Tags / deckbuilder

"deckbuilder"

7 BuzzVerdicts across PC Games (5), Mobile Games (2)

Monster Train

4.5

2020 · Roguelike Deckbuilder · PC / Steam

Monster Train does what the best deckbuilders do: it makes every run feel like a puzzle you could have solved differently. The clan system, the three-floor train layout, and the sheer number of card synergies available give it a replayability that keeps players coming back well past the point where they've seen everything once. This is one of the best entries the genre has produced, and it holds up against anything that's come since.

Slay the Spire

4.5

2019 · Roguelike Deckbuilder · PC / Steam

Slay the Spire defined a genre and then set a bar that years of imitators have struggled to reach. The deckbuilding is endlessly deep, the strategic decisions are meaningful from the first card pick to the final boss, and four distinct characters ensure the game stays fresh across hundreds of hours. Visuals won't impress anyone, and the learning curve can feel steep before the depth reveals itself. But this is one of those games where knowledge compounds over time, where every run teaches something, and where the gap between a beginner and a veteran is measured in understanding rather than unlocks. If you have any interest in strategy or card games, this is essential.

Slay the Spire 2

4.3

2026 · Roguelike Deckbuilder · PC / Steam

Slay the Spire 2 takes the genre its predecessor defined and rebuilds it from the ground up. New classes, co-op multiplayer for up to four players, and mechanics like Doom, Sly, and Enchantments add meaningful depth without losing the tight strategic loop that made the original so compelling. Early access growing pains are real, with balance controversies and a review-bombed Steam page creating noise around a game that deserves better. Underneath that noise sits the most ambitious roguelike deckbuilder on the market, and one that already justifies its existence even before the full release arrives.

Dicey Dungeons

4.0

2022 · Roguelike Deckbuilder

Dicey Dungeons is a brilliantly designed roguelike that turns dice rolls into tactical decisions with real weight. Six distinct characters keep the game fresh far longer than its cheerful presentation suggests, and the mobile port runs beautifully with touch controls that feel native to the platform. The lack of iCloud syncing is an unnecessary annoyance, and RNG-heavy runs can occasionally feel punishing regardless of your choices. But the core design is so clever and the value proposition so strong that those complaints barely register against the hours of inventive gameplay on offer.

Across the Obelisk

4.0

2022 · Roguelike Deckbuilder · PC / Steam

Across the Obelisk is a co-op deckbuilder that thrives on party synergy and build variety. Managing a four-hero team with intertwined card combos gives it a tactical richness that most games in the genre can't match. It's best with friends, and solo players may find the AI companions limiting, but the sheer volume of unlockable heroes, cards, and paths keeps runs feeling fresh for dozens of hours.
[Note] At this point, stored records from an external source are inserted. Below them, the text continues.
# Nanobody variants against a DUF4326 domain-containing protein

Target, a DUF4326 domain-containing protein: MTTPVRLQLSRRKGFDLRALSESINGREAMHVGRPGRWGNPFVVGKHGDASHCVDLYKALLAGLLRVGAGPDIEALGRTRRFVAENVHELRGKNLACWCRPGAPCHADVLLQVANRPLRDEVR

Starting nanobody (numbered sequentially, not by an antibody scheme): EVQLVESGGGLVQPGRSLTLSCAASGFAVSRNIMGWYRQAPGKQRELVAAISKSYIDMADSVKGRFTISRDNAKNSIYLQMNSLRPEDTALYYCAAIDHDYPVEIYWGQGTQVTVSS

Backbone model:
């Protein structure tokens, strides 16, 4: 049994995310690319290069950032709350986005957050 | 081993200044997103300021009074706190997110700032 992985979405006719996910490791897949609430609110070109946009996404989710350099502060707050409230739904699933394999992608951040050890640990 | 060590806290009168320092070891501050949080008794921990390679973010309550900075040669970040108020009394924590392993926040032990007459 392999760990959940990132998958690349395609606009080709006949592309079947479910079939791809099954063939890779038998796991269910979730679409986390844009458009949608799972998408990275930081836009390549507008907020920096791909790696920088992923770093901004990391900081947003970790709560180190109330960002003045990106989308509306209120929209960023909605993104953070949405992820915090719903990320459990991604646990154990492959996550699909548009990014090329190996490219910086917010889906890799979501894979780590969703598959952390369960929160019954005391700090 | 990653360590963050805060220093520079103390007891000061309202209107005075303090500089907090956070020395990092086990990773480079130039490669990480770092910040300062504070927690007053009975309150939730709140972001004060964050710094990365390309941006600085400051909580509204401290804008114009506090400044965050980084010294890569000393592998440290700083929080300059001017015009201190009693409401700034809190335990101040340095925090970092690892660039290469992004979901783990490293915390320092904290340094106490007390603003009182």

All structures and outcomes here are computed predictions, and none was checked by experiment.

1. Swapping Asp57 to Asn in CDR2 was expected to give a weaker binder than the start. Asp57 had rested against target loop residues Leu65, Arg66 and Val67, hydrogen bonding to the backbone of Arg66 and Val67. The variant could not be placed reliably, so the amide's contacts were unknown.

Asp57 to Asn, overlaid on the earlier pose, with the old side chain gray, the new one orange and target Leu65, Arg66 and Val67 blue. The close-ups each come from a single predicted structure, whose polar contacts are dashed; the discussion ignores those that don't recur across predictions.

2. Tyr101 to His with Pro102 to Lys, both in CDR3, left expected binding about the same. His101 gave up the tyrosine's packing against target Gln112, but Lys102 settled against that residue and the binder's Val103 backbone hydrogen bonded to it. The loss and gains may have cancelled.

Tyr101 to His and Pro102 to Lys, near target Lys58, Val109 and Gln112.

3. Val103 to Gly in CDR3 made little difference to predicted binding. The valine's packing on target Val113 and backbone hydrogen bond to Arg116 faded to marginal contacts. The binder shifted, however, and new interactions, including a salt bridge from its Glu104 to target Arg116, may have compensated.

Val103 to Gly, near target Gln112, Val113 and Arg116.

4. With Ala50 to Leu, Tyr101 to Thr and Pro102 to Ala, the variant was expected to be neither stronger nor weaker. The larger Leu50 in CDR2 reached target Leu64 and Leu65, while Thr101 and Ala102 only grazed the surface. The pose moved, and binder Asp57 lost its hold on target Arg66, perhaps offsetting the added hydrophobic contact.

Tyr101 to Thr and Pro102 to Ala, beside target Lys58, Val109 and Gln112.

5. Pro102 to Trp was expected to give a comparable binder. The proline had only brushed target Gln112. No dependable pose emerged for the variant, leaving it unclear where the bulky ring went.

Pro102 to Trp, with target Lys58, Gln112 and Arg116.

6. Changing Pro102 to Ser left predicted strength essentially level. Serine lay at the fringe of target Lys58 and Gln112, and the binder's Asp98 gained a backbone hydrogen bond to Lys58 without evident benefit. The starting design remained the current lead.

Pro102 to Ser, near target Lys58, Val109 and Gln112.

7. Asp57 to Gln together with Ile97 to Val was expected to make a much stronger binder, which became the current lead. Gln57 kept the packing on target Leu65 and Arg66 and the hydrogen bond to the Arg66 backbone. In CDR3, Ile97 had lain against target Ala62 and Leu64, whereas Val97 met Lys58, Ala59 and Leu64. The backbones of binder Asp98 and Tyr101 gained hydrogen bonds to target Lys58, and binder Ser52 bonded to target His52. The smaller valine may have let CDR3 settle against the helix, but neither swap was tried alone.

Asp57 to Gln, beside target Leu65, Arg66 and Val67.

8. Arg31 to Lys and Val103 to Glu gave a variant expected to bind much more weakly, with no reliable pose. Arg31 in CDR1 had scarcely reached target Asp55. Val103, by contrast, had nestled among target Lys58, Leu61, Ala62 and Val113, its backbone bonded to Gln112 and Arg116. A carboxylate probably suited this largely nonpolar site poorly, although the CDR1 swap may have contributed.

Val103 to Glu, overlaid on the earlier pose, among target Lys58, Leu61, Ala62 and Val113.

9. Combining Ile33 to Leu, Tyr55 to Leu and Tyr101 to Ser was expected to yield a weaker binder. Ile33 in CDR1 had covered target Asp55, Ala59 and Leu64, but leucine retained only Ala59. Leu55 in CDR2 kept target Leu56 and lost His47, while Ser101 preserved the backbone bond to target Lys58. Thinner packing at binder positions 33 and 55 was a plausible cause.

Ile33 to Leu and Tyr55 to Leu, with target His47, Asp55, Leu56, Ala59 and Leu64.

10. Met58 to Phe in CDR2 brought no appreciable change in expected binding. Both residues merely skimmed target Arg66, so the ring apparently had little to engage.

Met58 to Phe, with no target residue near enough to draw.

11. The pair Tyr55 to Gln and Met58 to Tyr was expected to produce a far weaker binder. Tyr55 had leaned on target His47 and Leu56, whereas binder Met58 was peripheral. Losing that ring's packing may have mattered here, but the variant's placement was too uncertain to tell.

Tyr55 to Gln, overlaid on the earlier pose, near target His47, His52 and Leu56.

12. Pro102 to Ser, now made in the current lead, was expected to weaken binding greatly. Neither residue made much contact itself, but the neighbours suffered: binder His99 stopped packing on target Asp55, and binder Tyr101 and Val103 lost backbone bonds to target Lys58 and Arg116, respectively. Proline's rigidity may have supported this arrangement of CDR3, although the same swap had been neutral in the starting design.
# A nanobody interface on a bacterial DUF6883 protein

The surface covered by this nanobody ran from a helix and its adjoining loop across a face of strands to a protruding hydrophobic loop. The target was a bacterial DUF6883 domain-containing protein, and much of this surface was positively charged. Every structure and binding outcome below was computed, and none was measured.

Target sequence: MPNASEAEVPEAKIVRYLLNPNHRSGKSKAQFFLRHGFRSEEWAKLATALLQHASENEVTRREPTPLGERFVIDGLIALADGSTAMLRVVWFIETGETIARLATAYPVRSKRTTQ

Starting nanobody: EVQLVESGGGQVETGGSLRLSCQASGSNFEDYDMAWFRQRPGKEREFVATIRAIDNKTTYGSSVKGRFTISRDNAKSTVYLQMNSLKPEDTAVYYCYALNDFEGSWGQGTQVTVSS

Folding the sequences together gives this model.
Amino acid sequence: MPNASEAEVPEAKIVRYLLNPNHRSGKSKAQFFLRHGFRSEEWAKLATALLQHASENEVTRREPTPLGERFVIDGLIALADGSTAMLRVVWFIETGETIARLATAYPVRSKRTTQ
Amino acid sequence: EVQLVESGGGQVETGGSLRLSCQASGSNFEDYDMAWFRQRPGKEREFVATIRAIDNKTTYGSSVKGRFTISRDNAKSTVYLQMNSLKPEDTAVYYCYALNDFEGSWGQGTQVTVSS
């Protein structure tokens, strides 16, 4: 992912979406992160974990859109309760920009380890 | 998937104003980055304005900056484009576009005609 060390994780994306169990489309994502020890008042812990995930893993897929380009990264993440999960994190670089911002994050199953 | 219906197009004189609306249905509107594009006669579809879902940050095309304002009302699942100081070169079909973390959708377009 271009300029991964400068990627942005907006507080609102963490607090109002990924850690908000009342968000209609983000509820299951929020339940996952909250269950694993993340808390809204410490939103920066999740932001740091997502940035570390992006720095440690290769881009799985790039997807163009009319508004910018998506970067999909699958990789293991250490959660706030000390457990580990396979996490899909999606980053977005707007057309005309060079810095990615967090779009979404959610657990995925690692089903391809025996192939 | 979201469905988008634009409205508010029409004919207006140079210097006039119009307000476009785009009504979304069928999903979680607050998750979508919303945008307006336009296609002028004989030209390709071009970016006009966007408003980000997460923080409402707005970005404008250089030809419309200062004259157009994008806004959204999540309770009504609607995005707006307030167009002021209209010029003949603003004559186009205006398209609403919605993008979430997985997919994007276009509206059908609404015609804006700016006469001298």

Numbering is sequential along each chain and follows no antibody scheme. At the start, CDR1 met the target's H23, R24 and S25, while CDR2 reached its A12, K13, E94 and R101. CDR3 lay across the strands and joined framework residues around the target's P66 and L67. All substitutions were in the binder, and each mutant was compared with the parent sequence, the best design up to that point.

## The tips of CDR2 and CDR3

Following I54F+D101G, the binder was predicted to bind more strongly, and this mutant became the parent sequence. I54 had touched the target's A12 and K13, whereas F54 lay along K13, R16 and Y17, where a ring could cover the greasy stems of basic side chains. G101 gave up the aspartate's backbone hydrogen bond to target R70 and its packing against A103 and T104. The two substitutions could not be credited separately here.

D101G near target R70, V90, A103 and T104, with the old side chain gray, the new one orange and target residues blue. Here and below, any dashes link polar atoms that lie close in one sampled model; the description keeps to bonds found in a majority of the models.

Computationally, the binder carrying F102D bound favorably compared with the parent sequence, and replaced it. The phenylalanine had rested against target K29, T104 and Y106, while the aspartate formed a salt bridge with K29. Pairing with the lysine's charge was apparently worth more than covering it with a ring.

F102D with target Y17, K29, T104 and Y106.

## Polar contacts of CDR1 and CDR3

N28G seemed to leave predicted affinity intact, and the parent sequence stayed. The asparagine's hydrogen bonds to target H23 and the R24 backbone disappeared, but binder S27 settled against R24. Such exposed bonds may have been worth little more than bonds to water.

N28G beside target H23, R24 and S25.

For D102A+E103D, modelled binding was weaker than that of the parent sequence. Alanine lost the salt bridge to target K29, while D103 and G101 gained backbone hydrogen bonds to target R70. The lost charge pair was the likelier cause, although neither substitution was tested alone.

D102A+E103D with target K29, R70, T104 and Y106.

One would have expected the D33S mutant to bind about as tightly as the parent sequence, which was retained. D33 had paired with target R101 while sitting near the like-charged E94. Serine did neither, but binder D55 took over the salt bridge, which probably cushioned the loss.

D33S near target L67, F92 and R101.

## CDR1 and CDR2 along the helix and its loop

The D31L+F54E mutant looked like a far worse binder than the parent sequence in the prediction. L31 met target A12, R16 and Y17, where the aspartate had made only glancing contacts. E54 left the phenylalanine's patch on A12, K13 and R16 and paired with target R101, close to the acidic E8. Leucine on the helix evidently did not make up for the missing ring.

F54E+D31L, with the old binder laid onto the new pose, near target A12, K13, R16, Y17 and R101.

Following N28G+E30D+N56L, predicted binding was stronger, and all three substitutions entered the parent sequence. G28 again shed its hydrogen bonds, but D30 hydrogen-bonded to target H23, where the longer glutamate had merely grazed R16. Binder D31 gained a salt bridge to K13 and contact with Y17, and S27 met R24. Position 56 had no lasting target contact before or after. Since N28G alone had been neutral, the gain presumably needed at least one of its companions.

If you've been looking for a deckbuilder you can share with someone, this is the one.

Legends of Runeterra

3.8

2020 · Card Game

Legends of Runeterra launched as one of the fairest card games ever made, and the core design is still impressive. The competitive scene has been scaled back significantly in favor of the PvE roguelike mode, which has become the heart of the game. Players who come in expecting a thriving PvP environment will find a quieter scene than advertised, but those drawn to the cooperative and solo experience will find something genuinely special.

Roguebook

3.5

2021 · Roguelike Deckbuilder · PC / Steam

Roguebook has good ideas and a pedigree that promises more than the final product delivers. The two-hero system and hex map exploration add wrinkles to the deckbuilder formula that are worth experiencing, and the combat has enough depth to sustain a few dozen hours of runs. But it struggles to escape the shadow of the games that inspired it, and the progression system that's supposed to keep you coming back can feel like it's gating the fun. It's a solid second-tier deckbuilder that's worth trying on sale if you've exhausted the genre's best.